*Activity*.
Please set down exactly the lines of the listing below from the line containing "## Variant 2: E97L" through the line containing "## Variant 3: V99R", both lines included, leaving out all other lines.

*The data*.
────────────────────────────────────────

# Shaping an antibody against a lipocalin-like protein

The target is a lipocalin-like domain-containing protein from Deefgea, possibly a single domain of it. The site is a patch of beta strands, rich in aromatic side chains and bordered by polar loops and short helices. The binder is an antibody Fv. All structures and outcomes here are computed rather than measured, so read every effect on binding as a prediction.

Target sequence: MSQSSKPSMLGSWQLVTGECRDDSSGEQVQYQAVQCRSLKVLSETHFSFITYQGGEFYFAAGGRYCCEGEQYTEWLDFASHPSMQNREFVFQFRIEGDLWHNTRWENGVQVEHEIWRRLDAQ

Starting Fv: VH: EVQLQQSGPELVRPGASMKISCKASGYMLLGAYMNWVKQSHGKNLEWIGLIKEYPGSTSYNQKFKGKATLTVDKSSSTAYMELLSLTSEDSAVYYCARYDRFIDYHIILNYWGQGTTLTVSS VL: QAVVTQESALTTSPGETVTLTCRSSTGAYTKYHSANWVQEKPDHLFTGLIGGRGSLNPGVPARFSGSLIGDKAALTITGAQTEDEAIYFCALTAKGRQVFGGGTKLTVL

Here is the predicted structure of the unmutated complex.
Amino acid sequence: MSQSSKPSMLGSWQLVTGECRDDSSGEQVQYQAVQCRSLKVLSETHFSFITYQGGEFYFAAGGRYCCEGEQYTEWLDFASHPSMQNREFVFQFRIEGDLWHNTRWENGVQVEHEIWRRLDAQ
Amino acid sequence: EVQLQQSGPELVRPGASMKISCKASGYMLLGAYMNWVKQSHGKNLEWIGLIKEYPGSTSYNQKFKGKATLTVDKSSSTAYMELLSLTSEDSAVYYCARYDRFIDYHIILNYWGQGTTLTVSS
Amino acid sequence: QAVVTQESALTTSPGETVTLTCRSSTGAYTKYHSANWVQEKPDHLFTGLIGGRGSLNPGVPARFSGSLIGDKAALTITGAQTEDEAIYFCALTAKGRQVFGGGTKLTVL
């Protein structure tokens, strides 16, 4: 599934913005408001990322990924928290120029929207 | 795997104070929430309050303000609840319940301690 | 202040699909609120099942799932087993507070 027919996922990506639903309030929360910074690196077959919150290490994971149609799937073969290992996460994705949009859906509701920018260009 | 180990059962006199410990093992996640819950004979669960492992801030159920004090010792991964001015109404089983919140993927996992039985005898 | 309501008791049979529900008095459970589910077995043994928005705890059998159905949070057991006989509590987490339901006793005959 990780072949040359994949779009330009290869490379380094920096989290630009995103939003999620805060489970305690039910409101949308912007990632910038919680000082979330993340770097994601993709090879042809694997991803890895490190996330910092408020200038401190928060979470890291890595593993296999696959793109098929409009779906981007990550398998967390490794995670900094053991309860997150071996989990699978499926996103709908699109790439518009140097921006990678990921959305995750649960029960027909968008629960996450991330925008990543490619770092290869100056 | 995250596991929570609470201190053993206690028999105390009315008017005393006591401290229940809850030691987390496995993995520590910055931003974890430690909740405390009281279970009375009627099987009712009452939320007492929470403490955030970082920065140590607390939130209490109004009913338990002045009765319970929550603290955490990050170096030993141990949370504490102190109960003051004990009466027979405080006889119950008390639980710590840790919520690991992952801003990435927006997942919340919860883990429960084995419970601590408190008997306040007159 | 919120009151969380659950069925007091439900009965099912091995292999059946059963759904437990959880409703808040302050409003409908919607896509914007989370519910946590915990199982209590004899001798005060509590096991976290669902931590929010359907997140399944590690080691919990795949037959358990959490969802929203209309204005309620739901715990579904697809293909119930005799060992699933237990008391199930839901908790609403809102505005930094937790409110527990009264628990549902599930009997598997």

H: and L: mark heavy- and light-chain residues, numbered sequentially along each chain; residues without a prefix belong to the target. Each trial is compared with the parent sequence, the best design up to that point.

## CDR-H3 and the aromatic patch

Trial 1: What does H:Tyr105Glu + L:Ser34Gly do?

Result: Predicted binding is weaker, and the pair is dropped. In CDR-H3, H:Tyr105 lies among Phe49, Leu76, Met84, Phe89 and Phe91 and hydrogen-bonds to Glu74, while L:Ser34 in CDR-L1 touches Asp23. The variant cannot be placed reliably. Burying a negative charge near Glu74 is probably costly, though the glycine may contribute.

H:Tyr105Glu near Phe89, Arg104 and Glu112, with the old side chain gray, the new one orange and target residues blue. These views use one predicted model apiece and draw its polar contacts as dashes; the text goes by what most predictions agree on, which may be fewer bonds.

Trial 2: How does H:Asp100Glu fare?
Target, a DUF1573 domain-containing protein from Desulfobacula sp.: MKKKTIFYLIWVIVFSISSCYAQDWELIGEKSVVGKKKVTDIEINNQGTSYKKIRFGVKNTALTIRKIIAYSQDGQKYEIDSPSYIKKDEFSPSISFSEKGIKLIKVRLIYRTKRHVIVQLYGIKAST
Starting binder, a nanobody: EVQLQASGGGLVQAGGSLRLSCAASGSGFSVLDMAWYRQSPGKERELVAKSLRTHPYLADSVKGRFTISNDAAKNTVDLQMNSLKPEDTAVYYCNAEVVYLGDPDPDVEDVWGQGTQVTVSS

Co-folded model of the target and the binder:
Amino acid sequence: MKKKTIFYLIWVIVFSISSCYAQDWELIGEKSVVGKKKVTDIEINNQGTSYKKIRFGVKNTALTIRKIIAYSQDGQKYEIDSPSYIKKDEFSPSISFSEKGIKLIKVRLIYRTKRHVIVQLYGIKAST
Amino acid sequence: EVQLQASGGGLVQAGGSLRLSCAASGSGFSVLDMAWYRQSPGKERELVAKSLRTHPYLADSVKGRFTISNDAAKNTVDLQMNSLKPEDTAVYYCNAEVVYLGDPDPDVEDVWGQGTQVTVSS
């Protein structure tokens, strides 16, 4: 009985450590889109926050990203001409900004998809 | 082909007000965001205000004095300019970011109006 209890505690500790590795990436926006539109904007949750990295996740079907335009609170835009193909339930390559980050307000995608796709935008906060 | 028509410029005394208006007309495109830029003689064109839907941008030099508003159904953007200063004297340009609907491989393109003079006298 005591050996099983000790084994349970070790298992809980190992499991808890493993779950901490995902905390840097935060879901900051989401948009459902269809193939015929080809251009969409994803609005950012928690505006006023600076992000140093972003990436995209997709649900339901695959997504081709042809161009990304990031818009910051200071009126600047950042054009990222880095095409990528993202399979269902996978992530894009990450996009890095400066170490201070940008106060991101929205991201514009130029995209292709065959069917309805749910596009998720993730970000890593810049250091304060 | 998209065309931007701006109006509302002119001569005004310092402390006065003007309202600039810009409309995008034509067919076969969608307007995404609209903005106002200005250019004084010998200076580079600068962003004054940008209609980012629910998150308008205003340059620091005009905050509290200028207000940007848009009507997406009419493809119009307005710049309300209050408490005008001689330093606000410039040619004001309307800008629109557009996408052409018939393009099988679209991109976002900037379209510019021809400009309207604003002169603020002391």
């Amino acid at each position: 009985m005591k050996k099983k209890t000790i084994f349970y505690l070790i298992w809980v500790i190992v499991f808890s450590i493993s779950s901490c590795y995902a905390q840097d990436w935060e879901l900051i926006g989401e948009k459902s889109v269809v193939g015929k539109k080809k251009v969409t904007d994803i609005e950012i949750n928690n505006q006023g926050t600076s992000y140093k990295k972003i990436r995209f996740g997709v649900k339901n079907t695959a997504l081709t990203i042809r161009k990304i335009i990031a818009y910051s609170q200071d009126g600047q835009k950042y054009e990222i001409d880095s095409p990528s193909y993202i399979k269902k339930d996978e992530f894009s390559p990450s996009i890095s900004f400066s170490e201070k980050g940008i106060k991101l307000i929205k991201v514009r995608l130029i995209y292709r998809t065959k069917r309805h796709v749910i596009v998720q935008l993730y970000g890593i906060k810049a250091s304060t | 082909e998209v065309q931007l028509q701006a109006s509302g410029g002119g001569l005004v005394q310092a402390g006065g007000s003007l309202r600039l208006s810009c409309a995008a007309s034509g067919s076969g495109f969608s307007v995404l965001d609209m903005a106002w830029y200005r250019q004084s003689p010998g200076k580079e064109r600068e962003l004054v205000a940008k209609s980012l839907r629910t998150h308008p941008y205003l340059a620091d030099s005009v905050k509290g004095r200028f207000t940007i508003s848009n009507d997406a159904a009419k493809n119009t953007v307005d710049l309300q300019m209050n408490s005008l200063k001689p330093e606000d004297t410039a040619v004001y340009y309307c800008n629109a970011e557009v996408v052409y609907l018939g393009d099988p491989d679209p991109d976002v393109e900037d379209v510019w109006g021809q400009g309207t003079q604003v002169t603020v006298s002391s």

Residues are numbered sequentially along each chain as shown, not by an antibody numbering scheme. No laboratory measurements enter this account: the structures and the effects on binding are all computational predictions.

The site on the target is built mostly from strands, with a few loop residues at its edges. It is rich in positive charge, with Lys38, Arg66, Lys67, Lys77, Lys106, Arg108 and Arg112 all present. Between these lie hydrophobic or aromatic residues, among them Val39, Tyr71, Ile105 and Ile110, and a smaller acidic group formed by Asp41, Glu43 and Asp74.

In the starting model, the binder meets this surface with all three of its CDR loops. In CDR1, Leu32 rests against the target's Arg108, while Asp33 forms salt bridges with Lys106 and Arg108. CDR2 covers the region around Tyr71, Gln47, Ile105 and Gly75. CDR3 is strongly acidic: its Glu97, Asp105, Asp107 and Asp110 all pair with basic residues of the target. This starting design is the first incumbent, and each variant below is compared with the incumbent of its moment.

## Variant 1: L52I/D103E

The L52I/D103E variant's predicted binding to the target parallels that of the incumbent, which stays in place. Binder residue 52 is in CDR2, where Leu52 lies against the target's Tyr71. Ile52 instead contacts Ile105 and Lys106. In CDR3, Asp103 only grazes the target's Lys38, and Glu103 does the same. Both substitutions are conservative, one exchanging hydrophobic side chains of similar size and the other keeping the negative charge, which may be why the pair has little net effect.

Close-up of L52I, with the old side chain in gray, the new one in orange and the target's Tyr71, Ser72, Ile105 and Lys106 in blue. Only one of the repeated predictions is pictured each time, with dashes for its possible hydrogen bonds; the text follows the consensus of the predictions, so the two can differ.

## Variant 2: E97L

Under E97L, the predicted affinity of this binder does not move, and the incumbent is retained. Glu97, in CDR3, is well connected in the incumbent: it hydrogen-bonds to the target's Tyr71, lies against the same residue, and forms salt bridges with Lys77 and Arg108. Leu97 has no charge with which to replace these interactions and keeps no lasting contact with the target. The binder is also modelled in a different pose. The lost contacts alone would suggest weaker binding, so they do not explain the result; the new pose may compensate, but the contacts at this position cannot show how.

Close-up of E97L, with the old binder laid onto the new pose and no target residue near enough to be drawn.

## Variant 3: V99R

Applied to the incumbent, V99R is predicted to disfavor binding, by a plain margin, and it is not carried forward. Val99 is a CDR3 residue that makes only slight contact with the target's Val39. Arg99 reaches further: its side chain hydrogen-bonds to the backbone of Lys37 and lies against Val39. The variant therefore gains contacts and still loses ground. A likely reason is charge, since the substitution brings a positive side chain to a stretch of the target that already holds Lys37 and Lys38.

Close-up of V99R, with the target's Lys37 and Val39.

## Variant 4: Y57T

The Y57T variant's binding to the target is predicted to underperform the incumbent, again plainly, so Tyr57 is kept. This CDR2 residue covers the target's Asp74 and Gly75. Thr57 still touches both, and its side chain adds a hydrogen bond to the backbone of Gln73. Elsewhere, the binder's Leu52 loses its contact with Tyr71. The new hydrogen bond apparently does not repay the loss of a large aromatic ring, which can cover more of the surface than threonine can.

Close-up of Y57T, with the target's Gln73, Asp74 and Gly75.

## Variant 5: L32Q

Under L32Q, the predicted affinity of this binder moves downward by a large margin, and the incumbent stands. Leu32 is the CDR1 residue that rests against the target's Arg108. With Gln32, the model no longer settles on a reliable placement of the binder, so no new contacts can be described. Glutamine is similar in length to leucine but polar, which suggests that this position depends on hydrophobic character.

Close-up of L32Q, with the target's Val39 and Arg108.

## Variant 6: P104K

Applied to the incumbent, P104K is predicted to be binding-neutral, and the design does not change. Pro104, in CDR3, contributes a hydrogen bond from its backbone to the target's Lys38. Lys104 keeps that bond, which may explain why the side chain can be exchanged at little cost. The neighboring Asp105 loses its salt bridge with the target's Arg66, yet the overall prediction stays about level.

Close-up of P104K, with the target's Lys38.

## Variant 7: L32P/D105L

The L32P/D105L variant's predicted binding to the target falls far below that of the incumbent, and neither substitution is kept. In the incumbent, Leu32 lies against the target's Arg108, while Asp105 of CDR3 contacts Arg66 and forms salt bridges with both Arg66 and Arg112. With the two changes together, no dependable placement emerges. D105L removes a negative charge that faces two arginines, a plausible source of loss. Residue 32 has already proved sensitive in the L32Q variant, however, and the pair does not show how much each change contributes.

────────────────────────────────────────

*Answer area*.
## Variant 2: E97L

Under E97L, the predicted affinity of this binder does not move, and the incumbent is retained. Glu97, in CDR3, is well connected in the incumbent: it hydrogen-bonds to the target's Tyr71, lies against the same residue, and forms salt bridges with Lys77 and Arg108. Leu97 has no charge with which to replace these interactions and keeps no lasting contact with the target. The binder is also modelled in a different pose. The lost contacts alone would suggest weaker binding, so they do not explain the result; the new pose may compensate, but the contacts at this position cannot show how.

Close-up of E97L, with the old binder laid onto the new pose and no target residue near enough to be drawn.

## Variant 3: V99R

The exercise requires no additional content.